Ликург был царём Спарты меньше года, но многие спартанцы успели полюбить его за доброту, ум и справедливость. И когда он уехал, стали жалеть о нём, искать способ вернуть его на родину.
Ликург, вняв просьбам соотечественников, в конце концов вернулся и стал советником царя Харилая, своего племянника, которому он некогда уступил царский трон. Харилай увидел в Ликурге подлинного наставника и стал исполнять всё, что тот ему советовал.
Желая знать, правильно ли он поступает, и заручиться поддержкой богов, Ликург вскоре по возвращении в Спарту отправился в Дельфы к пифии — и та прорекла ему:
Когда же Ликург спросил, хороши ли те законы, которые он привёз в Спарту, пифия ответила, что лучше его законов нет ни в одном государстве. «Любезный Зевсу» тотчас вернулся в Спарту и приступил к великим преобразованиям.

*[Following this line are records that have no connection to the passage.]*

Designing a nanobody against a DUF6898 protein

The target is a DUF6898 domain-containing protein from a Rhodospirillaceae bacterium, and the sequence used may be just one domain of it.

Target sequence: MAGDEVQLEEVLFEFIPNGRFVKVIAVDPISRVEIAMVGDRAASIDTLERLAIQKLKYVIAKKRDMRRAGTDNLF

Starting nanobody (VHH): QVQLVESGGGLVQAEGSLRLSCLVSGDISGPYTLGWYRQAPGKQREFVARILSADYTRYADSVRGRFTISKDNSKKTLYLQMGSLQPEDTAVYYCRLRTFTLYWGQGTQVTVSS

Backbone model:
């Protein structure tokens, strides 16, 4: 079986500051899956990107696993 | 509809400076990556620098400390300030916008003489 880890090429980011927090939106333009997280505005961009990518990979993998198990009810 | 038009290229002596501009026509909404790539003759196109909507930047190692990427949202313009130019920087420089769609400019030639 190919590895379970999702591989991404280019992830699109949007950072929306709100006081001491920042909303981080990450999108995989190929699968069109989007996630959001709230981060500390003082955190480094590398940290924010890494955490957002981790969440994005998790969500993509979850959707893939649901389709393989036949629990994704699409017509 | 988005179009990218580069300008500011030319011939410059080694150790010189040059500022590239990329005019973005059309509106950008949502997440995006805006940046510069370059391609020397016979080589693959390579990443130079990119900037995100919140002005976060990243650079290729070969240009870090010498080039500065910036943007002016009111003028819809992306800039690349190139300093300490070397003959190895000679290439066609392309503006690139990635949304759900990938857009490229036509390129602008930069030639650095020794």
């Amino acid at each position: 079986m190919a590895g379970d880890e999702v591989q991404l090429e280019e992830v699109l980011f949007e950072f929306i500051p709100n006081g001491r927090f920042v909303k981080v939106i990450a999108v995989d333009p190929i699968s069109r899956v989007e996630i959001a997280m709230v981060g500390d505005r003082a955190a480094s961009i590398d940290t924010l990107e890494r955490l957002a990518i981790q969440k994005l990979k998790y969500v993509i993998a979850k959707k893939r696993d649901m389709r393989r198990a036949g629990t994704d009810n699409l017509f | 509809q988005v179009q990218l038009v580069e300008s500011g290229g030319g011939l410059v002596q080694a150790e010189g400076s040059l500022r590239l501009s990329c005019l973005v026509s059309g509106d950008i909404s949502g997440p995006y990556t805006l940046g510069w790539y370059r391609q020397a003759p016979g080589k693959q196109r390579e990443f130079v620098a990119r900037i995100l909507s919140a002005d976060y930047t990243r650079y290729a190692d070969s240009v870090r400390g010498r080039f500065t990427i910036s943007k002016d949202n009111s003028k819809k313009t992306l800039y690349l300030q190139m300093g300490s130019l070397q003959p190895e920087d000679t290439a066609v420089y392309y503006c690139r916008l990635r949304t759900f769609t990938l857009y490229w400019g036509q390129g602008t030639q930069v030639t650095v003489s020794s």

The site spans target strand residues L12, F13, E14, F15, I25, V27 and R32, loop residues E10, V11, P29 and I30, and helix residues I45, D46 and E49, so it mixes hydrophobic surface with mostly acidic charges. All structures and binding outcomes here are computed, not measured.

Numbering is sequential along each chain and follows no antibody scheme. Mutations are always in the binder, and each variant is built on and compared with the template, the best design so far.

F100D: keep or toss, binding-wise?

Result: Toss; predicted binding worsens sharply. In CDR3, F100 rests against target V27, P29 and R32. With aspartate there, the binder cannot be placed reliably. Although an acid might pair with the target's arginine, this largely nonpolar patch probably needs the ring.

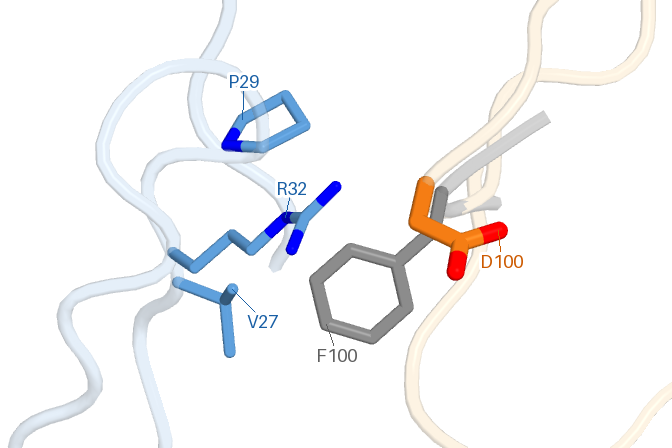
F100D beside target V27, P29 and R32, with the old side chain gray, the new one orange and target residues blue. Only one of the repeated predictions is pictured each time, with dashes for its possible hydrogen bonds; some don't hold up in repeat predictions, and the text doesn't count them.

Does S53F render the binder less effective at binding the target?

Прежде всего он учредил Совет старейшин, назначив в него двадцать восемь своих верных сторонников. Совет старейшин стал непреодолимой преградой на пути безрассудств и произвола, которые, увы, так часто обуревают и царей и толпу, — врагом деспотизма и охлократии. Совет старейшин призван был защитить царя от толпы и народ — от царского своеволия. Так был достигнут в Спарте внутренний мир. Мир, но не благополучие.

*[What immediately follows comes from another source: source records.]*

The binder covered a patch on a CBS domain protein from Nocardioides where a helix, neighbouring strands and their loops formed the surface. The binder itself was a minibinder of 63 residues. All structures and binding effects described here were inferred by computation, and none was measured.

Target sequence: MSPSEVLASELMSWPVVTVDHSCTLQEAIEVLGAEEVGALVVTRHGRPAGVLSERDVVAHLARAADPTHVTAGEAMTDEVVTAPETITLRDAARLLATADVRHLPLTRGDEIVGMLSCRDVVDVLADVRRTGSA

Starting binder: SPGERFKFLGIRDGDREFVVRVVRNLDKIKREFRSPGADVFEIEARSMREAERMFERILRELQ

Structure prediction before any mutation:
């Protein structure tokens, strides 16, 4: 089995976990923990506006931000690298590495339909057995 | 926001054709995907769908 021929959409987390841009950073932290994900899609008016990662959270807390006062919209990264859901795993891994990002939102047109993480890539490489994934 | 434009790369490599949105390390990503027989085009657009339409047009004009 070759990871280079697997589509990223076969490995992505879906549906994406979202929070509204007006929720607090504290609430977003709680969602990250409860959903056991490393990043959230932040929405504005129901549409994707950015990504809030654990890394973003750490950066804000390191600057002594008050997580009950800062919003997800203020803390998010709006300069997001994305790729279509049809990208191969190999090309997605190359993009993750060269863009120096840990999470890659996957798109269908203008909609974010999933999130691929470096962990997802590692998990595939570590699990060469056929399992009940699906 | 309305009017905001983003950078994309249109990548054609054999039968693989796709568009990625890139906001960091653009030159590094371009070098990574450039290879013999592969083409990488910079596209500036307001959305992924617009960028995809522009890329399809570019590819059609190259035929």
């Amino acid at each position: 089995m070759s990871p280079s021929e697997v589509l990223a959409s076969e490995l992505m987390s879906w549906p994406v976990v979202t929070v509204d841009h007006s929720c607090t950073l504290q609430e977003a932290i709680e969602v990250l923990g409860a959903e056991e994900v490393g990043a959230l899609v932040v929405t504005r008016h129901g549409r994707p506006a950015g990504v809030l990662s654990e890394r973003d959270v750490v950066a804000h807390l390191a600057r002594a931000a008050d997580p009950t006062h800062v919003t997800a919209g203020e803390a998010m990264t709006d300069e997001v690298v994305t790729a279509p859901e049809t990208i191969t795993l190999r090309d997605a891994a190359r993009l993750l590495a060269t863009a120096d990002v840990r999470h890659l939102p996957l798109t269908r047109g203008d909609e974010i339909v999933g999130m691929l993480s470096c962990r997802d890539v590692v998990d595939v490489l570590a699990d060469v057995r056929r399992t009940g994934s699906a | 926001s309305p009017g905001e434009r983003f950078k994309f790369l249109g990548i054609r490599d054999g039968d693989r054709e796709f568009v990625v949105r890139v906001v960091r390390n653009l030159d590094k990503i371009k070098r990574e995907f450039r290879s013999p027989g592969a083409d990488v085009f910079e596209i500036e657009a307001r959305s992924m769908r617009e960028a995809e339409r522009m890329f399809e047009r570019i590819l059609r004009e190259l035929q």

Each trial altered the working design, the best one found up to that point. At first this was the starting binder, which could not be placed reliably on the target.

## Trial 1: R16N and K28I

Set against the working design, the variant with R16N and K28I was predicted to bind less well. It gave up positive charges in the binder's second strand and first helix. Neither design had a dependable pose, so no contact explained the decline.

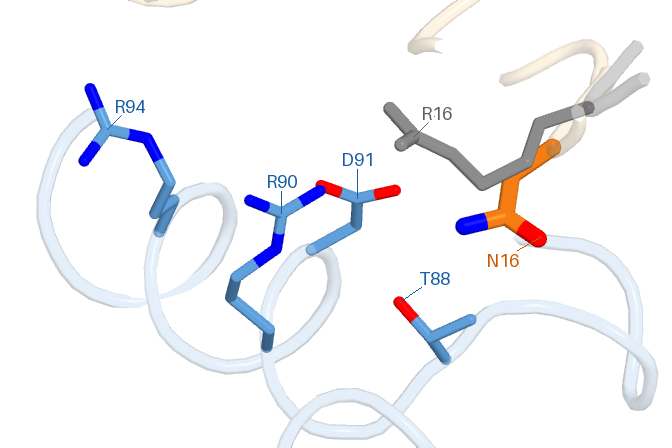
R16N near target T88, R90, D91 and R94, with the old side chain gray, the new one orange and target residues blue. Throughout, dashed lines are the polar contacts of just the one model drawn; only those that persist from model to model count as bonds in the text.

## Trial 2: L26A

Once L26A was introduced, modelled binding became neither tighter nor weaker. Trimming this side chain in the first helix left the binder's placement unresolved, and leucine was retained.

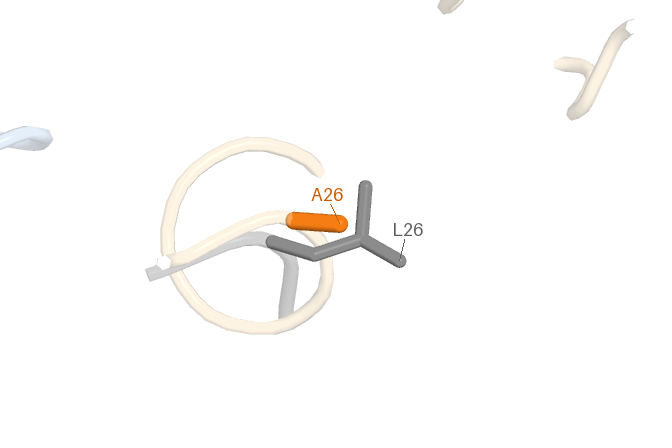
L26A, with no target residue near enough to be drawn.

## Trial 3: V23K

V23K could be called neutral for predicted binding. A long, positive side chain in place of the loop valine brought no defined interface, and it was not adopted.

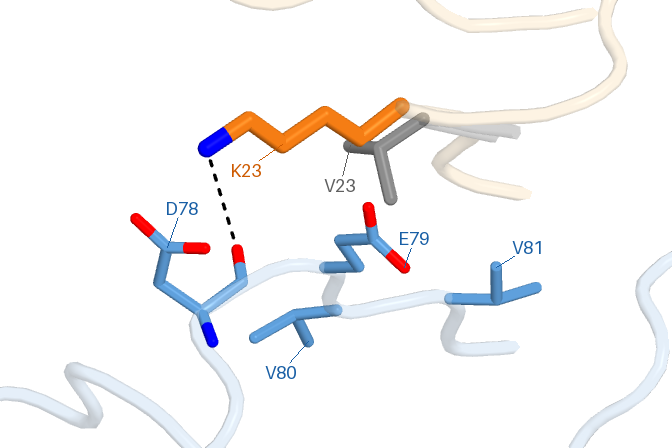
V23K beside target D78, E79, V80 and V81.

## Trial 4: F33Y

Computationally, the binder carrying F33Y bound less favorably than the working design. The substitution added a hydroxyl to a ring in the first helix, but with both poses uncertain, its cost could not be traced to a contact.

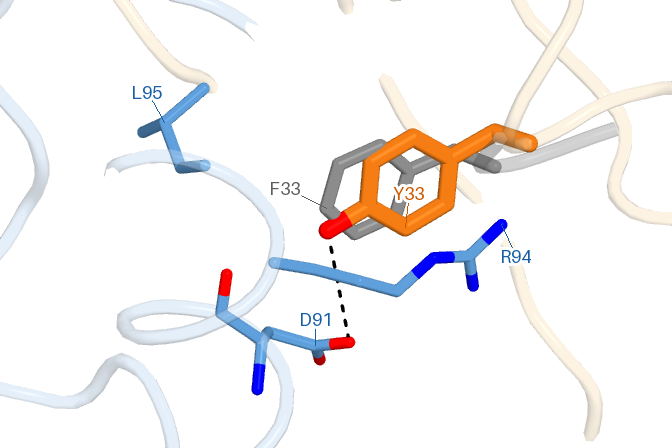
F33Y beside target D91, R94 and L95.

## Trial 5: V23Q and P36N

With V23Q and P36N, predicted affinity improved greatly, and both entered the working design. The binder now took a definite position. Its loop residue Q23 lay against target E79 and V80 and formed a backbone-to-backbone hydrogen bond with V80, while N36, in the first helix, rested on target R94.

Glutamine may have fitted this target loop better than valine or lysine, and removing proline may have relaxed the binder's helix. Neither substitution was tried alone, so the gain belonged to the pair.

Благополучие спартанцам принёс другой закон Ликурга, который касался земельного вопроса: Ликург убедил всех землевладельцев отказаться от своих земельных владений в пользу государства, а затем, собрав земли, поровну разделил их между всеми спартанцами. Тридцать тысяч участков получили периэки, свободные граждане Лаконии, и девять тысяч — собственно спартанцы, полноправные граждане Спарты, воины, на которых работали илоты, государственные рабы. Теперь каждый земельный участок приносил его владельцу ежегодно от семидесяти до восьмидесяти медимнов[2] ячменя, небольшое количество вина, масла и овощей, которых, по мнению Ликурга, было достаточно, чтобы жить не болея, в добром здоровье, ни в чём другом не нуждаясь. В Спарте не стало несчастных голодных и бессовестных обжор.